Bacground: The recent rise in embedded system technologies has insti- gated a significant increase in the development and deployment of Internet-of-Things (IoT) devices, including including routers, webcams, and network printers, causing security concerns.
DevTag is a tool that recognizes information about IoT devices, including a rule-based approach and a model-based approach.
The input is the remote host's banner in the application-layer protocol, and the output is the tag of the remote host. The Tag format is the <device_type, vendor, product_info>.
And here is Devtag web link.
As far, we use three popular sources (listed by Table 1) to generate rules of IoT devices, including NMAP, ZTAG, and ARE.
Source | Original Format | How the rules are stored | Protocol |
---|---|---|---|
NMAP | Regex-> Device Tag | File | FTP, HTTP, RTSP, Telnet |
ZTAG | String/Regex-> Device Tag | Script | FTP, HTTP, Telnet |
ARE | String -> Device Tag | File | FTP, HTTP, RTSP, Telnet |
Note that those rules use different formats and name conventions for IoT devices.
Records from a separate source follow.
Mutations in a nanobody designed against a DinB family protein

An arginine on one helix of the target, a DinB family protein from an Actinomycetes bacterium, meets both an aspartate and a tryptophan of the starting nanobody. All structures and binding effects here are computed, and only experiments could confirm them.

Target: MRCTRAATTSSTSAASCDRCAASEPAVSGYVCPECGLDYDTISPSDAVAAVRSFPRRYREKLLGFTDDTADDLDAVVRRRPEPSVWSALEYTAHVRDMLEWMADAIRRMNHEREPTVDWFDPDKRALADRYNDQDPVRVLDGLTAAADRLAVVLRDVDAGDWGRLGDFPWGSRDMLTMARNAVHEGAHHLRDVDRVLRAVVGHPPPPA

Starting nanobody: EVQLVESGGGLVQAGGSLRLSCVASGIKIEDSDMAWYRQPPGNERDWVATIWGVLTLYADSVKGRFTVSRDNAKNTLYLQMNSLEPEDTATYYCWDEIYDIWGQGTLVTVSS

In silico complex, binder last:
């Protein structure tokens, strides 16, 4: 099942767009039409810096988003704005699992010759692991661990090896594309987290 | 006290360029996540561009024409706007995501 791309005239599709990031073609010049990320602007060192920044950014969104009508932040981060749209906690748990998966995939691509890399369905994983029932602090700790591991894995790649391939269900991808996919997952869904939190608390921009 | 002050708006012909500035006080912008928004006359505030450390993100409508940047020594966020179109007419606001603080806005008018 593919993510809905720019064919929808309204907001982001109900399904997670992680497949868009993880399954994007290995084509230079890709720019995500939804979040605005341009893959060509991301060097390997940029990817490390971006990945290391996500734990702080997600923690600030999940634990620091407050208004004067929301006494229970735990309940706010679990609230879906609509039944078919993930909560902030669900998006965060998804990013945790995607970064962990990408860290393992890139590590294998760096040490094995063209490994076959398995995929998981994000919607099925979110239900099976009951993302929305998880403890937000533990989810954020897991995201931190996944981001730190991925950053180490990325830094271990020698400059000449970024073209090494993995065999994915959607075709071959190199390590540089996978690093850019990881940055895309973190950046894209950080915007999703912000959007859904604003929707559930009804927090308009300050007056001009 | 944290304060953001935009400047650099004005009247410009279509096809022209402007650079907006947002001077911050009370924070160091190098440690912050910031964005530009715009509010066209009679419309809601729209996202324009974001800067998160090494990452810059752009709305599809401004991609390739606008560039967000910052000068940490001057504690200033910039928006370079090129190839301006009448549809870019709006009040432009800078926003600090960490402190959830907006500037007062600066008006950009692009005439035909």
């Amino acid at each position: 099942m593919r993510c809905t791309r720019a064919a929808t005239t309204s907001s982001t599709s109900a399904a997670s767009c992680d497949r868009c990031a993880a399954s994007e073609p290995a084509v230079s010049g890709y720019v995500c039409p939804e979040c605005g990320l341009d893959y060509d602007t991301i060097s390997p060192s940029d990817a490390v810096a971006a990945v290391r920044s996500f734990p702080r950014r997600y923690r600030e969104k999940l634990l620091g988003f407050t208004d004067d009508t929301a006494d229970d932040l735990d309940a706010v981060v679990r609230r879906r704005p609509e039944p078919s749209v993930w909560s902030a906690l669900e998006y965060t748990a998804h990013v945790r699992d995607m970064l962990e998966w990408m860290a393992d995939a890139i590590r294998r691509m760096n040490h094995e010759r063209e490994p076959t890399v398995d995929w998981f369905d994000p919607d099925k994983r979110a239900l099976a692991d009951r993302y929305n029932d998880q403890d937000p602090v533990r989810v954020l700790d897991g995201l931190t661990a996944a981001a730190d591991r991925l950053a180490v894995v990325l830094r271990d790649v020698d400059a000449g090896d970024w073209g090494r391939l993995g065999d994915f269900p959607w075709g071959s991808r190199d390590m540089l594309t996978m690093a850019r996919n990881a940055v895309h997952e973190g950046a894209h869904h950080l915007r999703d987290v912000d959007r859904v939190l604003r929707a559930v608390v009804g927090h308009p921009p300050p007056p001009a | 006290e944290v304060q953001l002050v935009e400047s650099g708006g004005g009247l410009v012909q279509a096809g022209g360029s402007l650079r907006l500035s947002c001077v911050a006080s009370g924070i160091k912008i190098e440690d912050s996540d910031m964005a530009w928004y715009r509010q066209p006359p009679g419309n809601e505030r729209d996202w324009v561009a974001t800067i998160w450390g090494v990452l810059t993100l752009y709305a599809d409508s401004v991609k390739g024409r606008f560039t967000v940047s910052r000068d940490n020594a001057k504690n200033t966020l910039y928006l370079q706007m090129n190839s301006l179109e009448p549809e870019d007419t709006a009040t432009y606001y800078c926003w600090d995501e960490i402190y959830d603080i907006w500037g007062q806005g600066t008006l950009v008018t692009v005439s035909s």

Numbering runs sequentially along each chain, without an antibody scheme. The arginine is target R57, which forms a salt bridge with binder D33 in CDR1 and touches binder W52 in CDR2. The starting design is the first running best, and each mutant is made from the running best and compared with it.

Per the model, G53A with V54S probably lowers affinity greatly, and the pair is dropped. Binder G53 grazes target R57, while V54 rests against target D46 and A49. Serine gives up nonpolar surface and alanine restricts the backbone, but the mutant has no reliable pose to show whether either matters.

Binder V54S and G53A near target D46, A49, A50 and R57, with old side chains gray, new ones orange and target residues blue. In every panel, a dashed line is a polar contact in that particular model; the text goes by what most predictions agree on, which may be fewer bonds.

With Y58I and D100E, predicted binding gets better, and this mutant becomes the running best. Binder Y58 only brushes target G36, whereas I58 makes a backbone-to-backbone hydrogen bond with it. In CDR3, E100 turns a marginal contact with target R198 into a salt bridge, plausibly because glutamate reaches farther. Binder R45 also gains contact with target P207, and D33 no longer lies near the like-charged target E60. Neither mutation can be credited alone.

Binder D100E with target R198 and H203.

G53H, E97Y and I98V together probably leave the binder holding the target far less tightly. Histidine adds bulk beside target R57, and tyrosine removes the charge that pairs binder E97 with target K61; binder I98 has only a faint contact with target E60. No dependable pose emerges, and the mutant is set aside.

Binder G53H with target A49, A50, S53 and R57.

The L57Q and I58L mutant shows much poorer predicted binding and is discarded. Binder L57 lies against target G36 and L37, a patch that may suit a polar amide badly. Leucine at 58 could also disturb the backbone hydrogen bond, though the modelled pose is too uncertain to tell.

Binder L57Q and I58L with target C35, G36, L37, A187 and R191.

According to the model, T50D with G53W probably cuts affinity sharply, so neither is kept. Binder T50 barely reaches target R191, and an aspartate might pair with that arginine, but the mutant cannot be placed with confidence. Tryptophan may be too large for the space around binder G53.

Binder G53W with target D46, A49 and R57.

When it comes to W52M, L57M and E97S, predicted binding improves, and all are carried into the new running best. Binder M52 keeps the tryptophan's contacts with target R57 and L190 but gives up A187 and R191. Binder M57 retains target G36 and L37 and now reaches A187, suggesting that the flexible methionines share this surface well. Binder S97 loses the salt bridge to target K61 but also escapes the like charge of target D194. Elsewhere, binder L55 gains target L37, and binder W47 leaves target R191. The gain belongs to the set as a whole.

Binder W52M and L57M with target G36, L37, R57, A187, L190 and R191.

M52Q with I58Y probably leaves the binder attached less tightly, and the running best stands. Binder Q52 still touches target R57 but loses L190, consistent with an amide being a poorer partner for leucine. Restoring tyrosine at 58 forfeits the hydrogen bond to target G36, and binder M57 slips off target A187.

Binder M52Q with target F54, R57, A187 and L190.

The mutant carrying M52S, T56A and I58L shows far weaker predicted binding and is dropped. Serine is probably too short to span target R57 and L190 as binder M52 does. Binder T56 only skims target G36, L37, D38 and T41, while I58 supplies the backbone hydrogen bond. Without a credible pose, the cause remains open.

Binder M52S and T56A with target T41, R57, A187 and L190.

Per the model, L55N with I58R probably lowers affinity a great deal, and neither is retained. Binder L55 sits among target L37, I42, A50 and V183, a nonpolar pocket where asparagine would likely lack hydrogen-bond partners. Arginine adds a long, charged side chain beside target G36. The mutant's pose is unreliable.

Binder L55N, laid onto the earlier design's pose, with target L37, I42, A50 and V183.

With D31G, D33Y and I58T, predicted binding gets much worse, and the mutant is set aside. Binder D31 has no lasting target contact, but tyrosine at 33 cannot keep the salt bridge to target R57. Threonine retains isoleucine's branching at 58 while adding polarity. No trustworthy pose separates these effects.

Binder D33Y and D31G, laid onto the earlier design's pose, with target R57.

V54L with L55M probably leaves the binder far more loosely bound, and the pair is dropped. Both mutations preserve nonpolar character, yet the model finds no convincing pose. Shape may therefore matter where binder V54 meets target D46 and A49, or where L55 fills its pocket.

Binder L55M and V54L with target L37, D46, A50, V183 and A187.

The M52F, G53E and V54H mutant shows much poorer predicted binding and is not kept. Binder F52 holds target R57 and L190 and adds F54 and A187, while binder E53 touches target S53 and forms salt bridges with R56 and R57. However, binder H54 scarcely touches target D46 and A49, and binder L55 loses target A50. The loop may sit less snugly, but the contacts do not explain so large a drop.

To integrate consistent rules, we revise name conventions for all IoT rules and use a unified format to represent them.
<String/Regex> -> <device_type, vendor, product_info>
If a banner of host is matched with <String/Regex> of rule, DevTag provides a tag to this host.
python __main__.py -p <protocol> -f <filename> -T <all/part> -dType <device type> -ven <vendor name>
Parameter | Help |
---|---|
protocol | FTP, HTTP, RTSP, Telnet |
filename | JSON file (banners of hosts) |
all/part | indicates what rules to use |
device type | uses rules belong to this type |
vendor name | uses rules belong to this vendor |
The tool is implemented in Python 3. To install needed packages use:
pip3 install -r requirements.txt
This part provides the following models:
TextCNN, TextRNN, TextRCNN, TextRNN_Att, DPCNN.
If retraining on the original data set in this project, you only need to execute:
python run.py --type train --model <model name> --embedding <random/ pre_trained>
If the data set is updated, you need to perform the following steps: first extract the pre-trained word vector, and then select the model for training.
python utils.py
python run.py --type train --model <model name> --embedding <random/ pre_trained>
In addition, we provide a method for training word vectors based on train.txt
:
python get_wordvector.py
python run.py --type test --model <model name> --file <path name>
The path name is the file path of your test data.